**EXERCISE GOAL**: Give the data below again exactly, and drop each picture from it.

--------------------

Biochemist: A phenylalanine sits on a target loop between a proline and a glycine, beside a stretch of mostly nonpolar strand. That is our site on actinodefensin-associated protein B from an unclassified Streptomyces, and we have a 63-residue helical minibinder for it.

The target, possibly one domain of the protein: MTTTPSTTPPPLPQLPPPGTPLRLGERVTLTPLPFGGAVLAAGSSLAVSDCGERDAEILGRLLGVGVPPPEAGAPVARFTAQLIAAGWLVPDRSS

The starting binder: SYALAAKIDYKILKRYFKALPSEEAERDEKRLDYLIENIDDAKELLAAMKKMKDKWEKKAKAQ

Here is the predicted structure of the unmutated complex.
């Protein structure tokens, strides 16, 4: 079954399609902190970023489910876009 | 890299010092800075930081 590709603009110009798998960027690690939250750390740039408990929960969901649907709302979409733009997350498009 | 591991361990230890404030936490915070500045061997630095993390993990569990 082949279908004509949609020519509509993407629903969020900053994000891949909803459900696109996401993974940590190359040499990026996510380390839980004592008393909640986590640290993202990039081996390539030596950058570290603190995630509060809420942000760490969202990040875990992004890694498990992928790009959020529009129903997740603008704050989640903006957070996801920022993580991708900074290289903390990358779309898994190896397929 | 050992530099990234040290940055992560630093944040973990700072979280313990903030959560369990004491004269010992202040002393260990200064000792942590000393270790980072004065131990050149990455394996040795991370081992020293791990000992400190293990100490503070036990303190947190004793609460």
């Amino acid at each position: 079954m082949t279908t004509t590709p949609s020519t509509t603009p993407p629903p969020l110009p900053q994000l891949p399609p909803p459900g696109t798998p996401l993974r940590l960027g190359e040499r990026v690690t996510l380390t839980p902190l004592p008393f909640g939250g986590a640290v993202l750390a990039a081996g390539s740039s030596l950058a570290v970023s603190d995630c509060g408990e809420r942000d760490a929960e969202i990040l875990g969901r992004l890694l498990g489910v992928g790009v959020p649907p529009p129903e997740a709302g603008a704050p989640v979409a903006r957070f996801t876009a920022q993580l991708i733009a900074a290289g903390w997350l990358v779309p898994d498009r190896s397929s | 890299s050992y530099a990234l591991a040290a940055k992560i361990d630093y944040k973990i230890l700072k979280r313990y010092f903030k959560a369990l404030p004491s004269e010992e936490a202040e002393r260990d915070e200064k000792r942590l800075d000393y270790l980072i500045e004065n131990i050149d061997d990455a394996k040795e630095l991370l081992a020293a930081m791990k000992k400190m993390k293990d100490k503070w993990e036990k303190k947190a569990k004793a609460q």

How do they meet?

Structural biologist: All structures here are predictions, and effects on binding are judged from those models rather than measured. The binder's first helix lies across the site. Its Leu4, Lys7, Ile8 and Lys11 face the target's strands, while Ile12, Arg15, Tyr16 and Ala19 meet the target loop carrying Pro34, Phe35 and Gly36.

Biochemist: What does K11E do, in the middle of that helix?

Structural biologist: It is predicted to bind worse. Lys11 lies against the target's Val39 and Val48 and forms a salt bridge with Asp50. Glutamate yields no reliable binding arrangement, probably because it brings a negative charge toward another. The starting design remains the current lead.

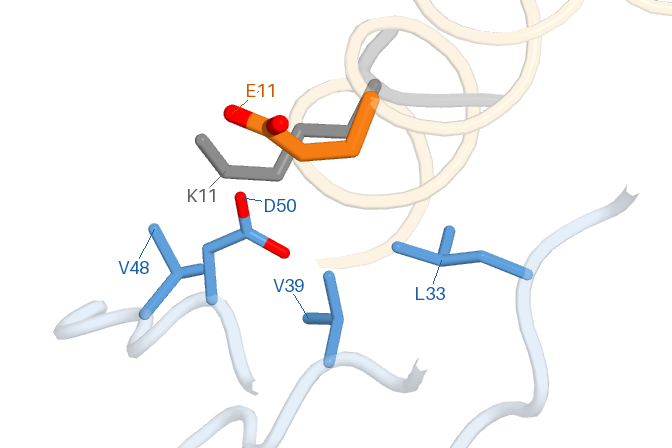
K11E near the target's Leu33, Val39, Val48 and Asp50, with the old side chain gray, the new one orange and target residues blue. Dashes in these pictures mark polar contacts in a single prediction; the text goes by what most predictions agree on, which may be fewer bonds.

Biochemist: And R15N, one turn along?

--------------------

**ANSWER SECTION**:
Biochemist: A phenylalanine sits on a target loop between a proline and a glycine, beside a stretch of mostly nonpolar strand. That is our site on actinodefensin-associated protein B from an unclassified Streptomyces, and we have a 63-residue helical minibinder for it.

The target, possibly one domain of the protein: MTTTPSTTPPPLPQLPPPGTPLRLGERVTLTPLPFGGAVLAAGSSLAVSDCGERDAEILGRLLGVGVPPPEAGAPVARFTAQLIAAGWLVPDRSS

The starting binder: SYALAAKIDYKILKRYFKALPSEEAERDEKRLDYLIENIDDAKELLAAMKKMKDKWEKKAKAQ

Here is the predicted structure of the unmutated complex.
């Protein structure tokens, strides 16, 4: 079954399609902190970023489910876009 | 890299010092800075930081 590709603009110009798998960027690690939250750390740039408990929960969901649907709302979409733009997350498009 | 591991361990230890404030936490915070500045061997630095993390993990569990 082949279908004509949609020519509509993407629903969020900053994000891949909803459900696109996401993974940590190359040499990026996510380390839980004592008393909640986590640290993202990039081996390539030596950058570290603190995630509060809420942000760490969202990040875990992004890694498990992928790009959020529009129903997740603008704050989640903006957070996801920022993580991708900074290289903390990358779309898994190896397929 | 050992530099990234040290940055992560630093944040973990700072979280313990903030959560369990004491004269010992202040002393260990200064000792942590000393270790980072004065131990050149990455394996040795991370081992020293791990000992400190293990100490503070036990303190947190004793609460």
């Amino acid at each position: 079954m082949t279908t004509t590709p949609s020519t509509t603009p993407p629903p969020l110009p900053q994000l891949p399609p909803p459900g696109t798998p996401l993974r940590l960027g190359e040499r990026v690690t996510l380390t839980p902190l004592p008393f909640g939250g986590a640290v993202l750390a990039a081996g390539s740039s030596l950058a570290v970023s603190d995630c509060g408990e809420r942000d760490a929960e969202i990040l875990g969901r992004l890694l498990g489910v992928g790009v959020p649907p529009p129903e997740a709302g603008a704050p989640v979409a903006r957070f996801t876009a920022q993580l991708i733009a900074a290289g903390w997350l990358v779309p898994d498009r190896s397929s | 890299s050992y530099a990234l591991a040290a940055k992560i361990d630093y944040k973990i230890l700072k979280r313990y010092f903030k959560a369990l404030p004491s004269e010992e936490a202040e002393r260990d915070e200064k000792r942590l800075d000393y270790l980072i500045e004065n131990i050149d061997d990455a394996k040795e630095l991370l081992a020293a930081m791990k000992k400190m993390k293990d100490k503070w993990e036990k303190k947190a569990k004793a609460q």

How do they meet?

Structural biologist: All structures here are predictions, and effects on binding are judged from those models rather than measured. The binder's first helix lies across the site. Its Leu4, Lys7, Ile8 and Lys11 face the target's strands, while Ile12, Arg15, Tyr16 and Ala19 meet the target loop carrying Pro34, Phe35 and Gly36.

Biochemist: What does K11E do, in the middle of that helix?

Structural biologist: It is predicted to bind worse. Lys11 lies against the target's Val39 and Val48 and forms a salt bridge with Asp50. Glutamate yields no reliable binding arrangement, probably because it brings a negative charge toward another. The starting design remains the current lead.

K11E near the target's Leu33, Val39, Val48 and Asp50, with the old side chain gray, the new one orange and target residues blue. Dashes in these pictures mark polar contacts in a single prediction; the text goes by what most predictions agree on, which may be fewer bonds.

Biochemist: And R15N, one turn along?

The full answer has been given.